I would call your second definition an algebra-bimodule, but I think you're missing an axiom. Not only does $M$ have a $k$-module structure, but this structure is compatible with $A$'s $k$-structure! You should also insist that $(ka)\cdot m=a\cdot (km)=k(a\cdot m)$ and $m\cdot(kb)=(km)\cdot b=k(m\cdot b)$ for all choices of $k,a,b,m$. This makes sure that the $k$-module action on $M$ is in sync with the $k$-structure on $A$.
In the first definition, simply no comment is made about the $k$-algebra structure on $A$ in relationship to $M$. Certainly you can induce a $k$ module structure on $M$ using the $A$ action on $M$, but this is just not mentioned.
Finally, you could also remember that all rings are $\Bbb Z$ algebras, and if you're working with unital modules (as most people do) then you are automatically guaranteeing that every ring-bimodule is also a $\Bbb Z$-algebra bimodule.

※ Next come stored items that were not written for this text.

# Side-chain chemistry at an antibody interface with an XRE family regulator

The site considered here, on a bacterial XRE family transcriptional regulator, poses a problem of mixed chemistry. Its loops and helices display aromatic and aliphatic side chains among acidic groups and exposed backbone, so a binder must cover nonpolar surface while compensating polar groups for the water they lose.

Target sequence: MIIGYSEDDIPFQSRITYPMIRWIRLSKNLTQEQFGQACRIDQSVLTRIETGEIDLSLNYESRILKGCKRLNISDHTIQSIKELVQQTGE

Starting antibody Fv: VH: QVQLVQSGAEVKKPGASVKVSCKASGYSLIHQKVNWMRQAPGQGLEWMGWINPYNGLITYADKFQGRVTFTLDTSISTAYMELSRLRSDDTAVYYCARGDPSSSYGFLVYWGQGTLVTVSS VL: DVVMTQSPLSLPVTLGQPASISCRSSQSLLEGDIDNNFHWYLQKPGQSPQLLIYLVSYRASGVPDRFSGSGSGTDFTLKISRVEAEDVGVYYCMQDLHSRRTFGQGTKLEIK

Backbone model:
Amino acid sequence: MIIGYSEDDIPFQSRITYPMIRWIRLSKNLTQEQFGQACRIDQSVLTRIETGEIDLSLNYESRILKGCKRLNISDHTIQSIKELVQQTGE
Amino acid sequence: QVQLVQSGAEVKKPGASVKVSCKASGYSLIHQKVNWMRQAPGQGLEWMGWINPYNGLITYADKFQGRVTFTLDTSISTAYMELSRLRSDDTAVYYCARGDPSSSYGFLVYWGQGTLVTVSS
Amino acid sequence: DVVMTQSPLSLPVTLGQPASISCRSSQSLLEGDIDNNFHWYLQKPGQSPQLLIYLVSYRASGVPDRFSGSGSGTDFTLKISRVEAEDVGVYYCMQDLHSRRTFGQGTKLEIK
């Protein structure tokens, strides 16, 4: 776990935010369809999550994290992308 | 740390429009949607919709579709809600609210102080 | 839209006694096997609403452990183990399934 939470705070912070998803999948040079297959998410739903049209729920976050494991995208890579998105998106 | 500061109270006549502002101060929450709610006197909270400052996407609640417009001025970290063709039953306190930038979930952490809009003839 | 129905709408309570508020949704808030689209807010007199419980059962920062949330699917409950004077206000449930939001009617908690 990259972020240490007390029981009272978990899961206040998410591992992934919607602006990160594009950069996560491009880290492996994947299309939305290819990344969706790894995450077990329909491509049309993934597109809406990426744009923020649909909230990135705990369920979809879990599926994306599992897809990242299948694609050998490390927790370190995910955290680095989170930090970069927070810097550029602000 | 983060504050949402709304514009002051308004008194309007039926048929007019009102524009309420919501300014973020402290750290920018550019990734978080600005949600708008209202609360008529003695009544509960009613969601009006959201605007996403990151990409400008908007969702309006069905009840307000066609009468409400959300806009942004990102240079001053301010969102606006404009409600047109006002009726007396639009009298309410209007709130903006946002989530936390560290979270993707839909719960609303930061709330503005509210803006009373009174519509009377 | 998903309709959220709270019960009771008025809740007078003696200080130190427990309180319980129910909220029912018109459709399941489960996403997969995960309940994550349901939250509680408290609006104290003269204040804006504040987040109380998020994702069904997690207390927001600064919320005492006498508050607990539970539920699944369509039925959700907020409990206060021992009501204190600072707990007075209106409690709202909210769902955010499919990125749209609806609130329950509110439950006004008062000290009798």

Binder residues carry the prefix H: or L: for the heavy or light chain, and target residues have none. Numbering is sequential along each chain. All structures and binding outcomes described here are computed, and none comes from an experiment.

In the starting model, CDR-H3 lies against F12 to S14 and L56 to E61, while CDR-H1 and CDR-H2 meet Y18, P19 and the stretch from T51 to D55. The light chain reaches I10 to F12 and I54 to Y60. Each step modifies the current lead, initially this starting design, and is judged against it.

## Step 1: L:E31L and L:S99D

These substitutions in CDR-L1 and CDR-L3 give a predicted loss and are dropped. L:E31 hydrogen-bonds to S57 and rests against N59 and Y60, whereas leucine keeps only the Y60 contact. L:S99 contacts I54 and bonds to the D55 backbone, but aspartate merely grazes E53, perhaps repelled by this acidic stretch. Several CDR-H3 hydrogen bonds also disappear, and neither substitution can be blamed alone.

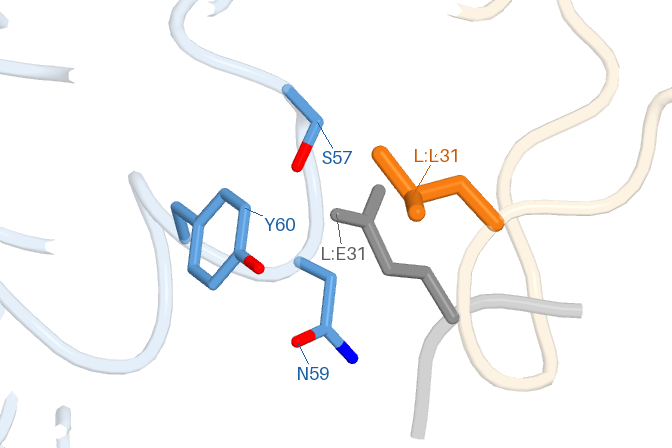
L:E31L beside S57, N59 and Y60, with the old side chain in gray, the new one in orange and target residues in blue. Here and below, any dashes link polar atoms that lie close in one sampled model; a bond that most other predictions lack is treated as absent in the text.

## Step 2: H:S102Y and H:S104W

A: In Definition 2 the action of $k$ on $M$ induced by the action of $k$ on $A$ can be different from the given $k$-action on $M$.
A: As you say in your reasoning, the $A$-module structure on $M$ induces a $k$-module structure. So does the $B$-module structure. But without added conditions these two $k$-module structures could be different.
For example, take $A=B=M=\mathbb{C}$ with the bimodule structure
$$a\cdot m\cdot b=am\overline{b},$$
where $\overline{b}$ is the complex conjugate of $b$.
This is a perfectly good bimodule structure if you're dealing with abstract rings (or $\mathbb{R}$-algebras), but working over $\mathbb{C}$, the standard definition would require that (in your first definition) the $k$-module structures on $M$ induced by the $A$-module and $B$-module structures are the same, or equivalently that (in your second definition) the $A$-module and $B$-module structures are both $k$-bilinear.